** SUPPLIED MATERIAL follows **

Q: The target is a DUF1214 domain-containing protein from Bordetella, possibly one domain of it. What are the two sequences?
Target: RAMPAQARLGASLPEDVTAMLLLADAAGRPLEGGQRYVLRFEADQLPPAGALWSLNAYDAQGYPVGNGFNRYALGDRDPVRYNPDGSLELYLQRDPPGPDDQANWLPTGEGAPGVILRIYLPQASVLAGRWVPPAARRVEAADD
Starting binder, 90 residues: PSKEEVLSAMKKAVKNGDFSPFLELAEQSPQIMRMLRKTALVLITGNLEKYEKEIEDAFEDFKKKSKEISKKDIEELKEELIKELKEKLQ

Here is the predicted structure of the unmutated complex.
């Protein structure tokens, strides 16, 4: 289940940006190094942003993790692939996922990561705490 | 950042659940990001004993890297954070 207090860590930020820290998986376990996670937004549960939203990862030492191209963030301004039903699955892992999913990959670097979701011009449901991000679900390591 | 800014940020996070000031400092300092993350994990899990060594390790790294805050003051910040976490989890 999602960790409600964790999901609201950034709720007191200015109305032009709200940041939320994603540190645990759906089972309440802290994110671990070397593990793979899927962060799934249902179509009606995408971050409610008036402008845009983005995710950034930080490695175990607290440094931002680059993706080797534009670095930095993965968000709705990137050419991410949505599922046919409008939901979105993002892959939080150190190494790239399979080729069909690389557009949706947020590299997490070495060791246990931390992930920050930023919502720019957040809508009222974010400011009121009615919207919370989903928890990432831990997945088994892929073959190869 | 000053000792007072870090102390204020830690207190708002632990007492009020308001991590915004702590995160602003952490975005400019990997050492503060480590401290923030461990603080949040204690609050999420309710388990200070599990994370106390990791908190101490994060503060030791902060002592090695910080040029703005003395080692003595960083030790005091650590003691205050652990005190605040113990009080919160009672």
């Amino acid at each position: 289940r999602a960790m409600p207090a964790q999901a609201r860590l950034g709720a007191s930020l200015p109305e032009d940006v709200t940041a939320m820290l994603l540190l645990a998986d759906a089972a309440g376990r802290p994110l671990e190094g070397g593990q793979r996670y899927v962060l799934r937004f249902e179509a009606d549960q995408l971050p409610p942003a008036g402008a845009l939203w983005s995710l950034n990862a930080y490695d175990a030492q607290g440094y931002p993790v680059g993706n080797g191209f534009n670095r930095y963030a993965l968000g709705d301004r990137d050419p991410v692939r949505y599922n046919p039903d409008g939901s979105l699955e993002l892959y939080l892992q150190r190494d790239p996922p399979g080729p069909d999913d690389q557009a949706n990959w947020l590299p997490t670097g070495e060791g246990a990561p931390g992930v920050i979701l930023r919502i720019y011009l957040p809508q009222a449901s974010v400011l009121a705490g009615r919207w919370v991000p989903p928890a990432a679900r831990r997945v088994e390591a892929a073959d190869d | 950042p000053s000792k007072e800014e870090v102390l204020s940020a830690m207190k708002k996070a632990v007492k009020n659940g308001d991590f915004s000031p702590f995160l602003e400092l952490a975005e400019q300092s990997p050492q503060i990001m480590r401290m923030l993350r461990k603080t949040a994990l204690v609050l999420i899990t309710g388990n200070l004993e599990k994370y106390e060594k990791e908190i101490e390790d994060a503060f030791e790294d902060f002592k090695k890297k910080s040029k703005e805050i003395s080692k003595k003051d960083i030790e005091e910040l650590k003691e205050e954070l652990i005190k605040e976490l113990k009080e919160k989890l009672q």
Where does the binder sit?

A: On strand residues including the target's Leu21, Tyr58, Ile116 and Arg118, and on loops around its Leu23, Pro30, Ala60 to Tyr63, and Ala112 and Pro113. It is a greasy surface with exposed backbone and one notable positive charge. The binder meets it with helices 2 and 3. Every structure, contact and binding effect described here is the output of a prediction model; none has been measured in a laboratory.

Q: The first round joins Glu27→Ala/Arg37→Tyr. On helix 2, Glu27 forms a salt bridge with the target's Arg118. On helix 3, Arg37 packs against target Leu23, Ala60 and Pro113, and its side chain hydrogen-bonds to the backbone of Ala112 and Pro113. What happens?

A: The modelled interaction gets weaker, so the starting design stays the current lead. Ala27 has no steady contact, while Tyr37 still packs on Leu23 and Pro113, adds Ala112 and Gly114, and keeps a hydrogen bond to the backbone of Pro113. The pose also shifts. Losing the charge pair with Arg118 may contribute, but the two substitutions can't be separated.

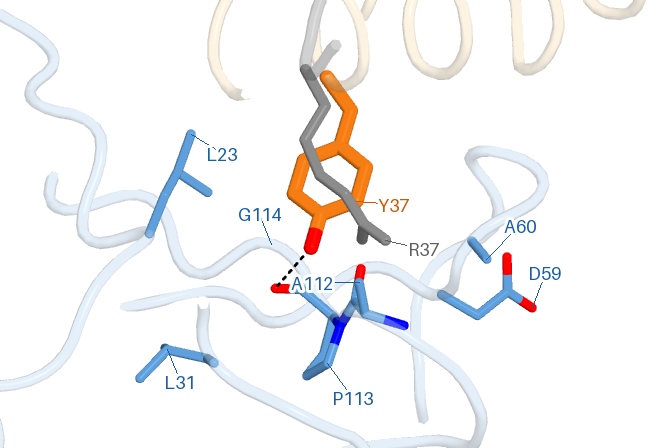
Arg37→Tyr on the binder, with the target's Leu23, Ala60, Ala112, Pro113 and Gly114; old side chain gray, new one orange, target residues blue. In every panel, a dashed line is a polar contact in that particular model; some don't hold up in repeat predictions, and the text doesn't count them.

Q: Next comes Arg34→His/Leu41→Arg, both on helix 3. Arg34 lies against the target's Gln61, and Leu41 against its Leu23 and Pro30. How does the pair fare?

** End of SUPPLIED MATERIAL **
** SUPPLIED MATERIAL follows **

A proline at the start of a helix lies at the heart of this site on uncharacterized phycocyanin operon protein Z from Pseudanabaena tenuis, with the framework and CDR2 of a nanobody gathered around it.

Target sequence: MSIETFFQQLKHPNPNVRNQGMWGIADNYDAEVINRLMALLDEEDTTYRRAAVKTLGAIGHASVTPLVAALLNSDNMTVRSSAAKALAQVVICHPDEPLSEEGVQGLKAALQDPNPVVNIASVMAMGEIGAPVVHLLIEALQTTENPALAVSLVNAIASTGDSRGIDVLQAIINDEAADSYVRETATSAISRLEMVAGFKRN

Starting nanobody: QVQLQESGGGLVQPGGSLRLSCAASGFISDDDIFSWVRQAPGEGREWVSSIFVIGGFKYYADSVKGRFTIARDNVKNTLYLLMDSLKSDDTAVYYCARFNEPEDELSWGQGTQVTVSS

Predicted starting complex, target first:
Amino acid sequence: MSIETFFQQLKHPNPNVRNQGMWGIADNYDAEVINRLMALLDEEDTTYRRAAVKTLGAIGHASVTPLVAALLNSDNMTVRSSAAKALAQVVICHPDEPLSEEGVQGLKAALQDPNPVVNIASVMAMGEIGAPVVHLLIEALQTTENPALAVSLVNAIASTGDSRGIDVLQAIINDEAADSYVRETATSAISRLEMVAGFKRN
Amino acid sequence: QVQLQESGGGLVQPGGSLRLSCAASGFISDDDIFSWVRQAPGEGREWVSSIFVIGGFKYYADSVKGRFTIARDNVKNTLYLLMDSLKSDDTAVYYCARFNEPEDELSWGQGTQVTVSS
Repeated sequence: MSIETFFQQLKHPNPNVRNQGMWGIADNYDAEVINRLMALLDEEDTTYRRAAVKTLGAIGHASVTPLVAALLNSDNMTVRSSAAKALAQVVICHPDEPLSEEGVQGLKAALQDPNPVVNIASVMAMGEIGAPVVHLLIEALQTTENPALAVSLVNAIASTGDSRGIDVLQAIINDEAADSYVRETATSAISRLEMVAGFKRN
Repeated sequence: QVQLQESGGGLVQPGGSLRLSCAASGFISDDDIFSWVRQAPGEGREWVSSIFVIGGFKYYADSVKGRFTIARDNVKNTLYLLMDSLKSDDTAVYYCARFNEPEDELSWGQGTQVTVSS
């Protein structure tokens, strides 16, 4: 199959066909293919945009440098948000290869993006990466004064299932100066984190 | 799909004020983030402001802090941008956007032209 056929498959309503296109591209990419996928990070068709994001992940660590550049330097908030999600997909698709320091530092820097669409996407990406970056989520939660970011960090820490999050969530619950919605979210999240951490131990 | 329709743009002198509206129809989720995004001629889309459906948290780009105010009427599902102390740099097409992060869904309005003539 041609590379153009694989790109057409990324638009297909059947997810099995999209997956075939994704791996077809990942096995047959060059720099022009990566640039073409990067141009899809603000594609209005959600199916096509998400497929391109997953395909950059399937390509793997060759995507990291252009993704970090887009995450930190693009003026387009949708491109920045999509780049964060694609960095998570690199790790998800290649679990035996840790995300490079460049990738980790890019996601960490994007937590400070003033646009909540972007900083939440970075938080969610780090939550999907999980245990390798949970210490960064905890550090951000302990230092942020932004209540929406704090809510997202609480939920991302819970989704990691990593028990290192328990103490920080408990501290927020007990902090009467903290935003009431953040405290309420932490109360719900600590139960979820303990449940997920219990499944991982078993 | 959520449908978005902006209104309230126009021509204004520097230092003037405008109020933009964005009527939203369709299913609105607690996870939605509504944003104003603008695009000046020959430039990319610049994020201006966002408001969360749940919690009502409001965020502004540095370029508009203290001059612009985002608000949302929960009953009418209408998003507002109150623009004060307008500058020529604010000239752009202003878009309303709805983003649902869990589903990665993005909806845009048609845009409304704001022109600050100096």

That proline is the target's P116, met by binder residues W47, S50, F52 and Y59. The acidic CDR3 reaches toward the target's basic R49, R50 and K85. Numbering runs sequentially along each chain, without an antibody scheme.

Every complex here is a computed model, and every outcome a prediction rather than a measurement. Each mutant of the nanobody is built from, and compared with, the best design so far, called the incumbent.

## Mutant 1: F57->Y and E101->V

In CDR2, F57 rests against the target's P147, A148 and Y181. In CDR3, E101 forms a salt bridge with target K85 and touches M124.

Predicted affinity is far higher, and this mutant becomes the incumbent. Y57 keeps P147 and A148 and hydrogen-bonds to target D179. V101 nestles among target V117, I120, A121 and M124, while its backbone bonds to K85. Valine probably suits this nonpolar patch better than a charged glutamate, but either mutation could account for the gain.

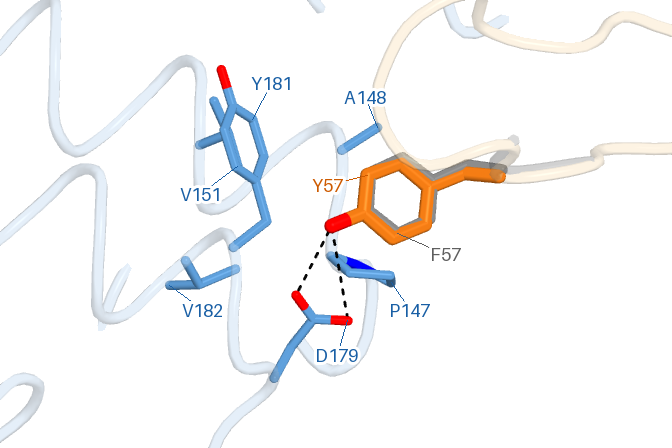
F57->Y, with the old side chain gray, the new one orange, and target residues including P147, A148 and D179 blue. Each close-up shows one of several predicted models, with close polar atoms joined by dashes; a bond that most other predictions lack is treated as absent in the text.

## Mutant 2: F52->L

** End of SUPPLIED MATERIAL **
** SUPPLIED MATERIAL follows **

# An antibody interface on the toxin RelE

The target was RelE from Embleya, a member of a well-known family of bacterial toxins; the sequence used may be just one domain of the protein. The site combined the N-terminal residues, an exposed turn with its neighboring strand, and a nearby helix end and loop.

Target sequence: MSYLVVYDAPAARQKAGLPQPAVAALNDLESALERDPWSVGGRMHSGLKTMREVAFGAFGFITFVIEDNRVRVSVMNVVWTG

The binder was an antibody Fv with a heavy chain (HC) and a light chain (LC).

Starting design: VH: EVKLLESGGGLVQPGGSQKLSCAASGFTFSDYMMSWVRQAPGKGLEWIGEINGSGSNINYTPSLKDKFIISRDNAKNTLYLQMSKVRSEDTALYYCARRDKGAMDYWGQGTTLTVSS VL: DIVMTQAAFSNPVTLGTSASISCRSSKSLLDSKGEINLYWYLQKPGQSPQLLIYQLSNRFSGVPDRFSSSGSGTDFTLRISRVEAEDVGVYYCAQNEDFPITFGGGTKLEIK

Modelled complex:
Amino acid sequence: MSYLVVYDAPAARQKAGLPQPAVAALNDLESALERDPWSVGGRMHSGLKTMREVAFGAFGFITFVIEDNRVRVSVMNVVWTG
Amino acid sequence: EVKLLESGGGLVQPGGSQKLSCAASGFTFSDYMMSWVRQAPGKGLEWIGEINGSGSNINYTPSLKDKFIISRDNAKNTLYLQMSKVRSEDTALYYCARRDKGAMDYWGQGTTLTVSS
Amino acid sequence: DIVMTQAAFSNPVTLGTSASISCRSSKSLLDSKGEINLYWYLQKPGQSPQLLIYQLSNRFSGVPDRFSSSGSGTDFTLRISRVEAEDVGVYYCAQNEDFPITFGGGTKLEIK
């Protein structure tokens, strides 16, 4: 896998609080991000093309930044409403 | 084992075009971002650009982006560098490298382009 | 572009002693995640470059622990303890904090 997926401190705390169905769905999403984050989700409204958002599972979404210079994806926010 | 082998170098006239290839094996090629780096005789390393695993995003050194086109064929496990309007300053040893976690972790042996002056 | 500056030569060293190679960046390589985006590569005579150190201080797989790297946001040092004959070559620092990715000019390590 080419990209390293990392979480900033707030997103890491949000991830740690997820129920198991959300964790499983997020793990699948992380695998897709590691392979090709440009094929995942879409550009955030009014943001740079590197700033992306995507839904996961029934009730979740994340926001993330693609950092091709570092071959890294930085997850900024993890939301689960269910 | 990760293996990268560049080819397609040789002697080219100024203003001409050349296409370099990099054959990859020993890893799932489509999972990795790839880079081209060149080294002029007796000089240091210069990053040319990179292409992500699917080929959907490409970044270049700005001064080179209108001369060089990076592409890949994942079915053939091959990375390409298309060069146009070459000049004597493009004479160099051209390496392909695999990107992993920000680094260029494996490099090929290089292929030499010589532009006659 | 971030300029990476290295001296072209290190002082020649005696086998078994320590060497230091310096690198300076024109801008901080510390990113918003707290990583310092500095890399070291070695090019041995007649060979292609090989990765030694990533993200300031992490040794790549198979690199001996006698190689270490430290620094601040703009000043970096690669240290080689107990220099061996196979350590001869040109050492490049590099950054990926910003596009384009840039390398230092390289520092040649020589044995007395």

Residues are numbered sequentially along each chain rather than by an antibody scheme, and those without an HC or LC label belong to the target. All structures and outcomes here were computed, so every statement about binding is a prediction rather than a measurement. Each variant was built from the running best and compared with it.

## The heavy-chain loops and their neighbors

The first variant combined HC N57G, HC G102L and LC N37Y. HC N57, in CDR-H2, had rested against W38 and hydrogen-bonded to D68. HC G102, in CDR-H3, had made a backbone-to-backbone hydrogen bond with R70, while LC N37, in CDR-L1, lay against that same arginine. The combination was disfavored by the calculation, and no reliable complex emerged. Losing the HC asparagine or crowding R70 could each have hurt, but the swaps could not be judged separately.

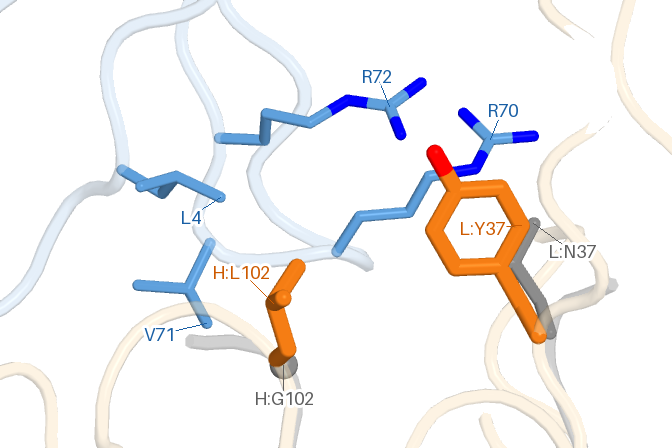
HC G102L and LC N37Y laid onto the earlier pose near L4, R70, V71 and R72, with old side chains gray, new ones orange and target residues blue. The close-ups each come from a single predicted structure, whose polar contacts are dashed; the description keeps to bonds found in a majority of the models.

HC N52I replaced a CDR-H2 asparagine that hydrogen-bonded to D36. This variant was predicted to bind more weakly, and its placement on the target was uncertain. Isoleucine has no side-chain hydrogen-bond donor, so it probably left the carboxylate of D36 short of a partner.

** End of SUPPLIED MATERIAL **

### TASK DIRECTIONS
Using the entries above, output exactly the lines between the line holding "Arg37→Tyr on the" and the line holding "Q: Next comes", end lines included, and nothing more.

### RESULT FOR THIS TASK
Arg37→Tyr on the binder, with the target's Leu23, Ala60, Ala112, Pro113 and Gly114; old side chain gray, new one orange, target residues blue. In every panel, a dashed line is a polar contact in that particular model; some don't hold up in repeat predictions, and the text doesn't count them.

Q: Next comes Arg34→His/Leu41→Arg, both on helix 3. Arg34 lies against the target's Gln61, and Leu41 against its Leu23 and Pro30. How does the pair fare?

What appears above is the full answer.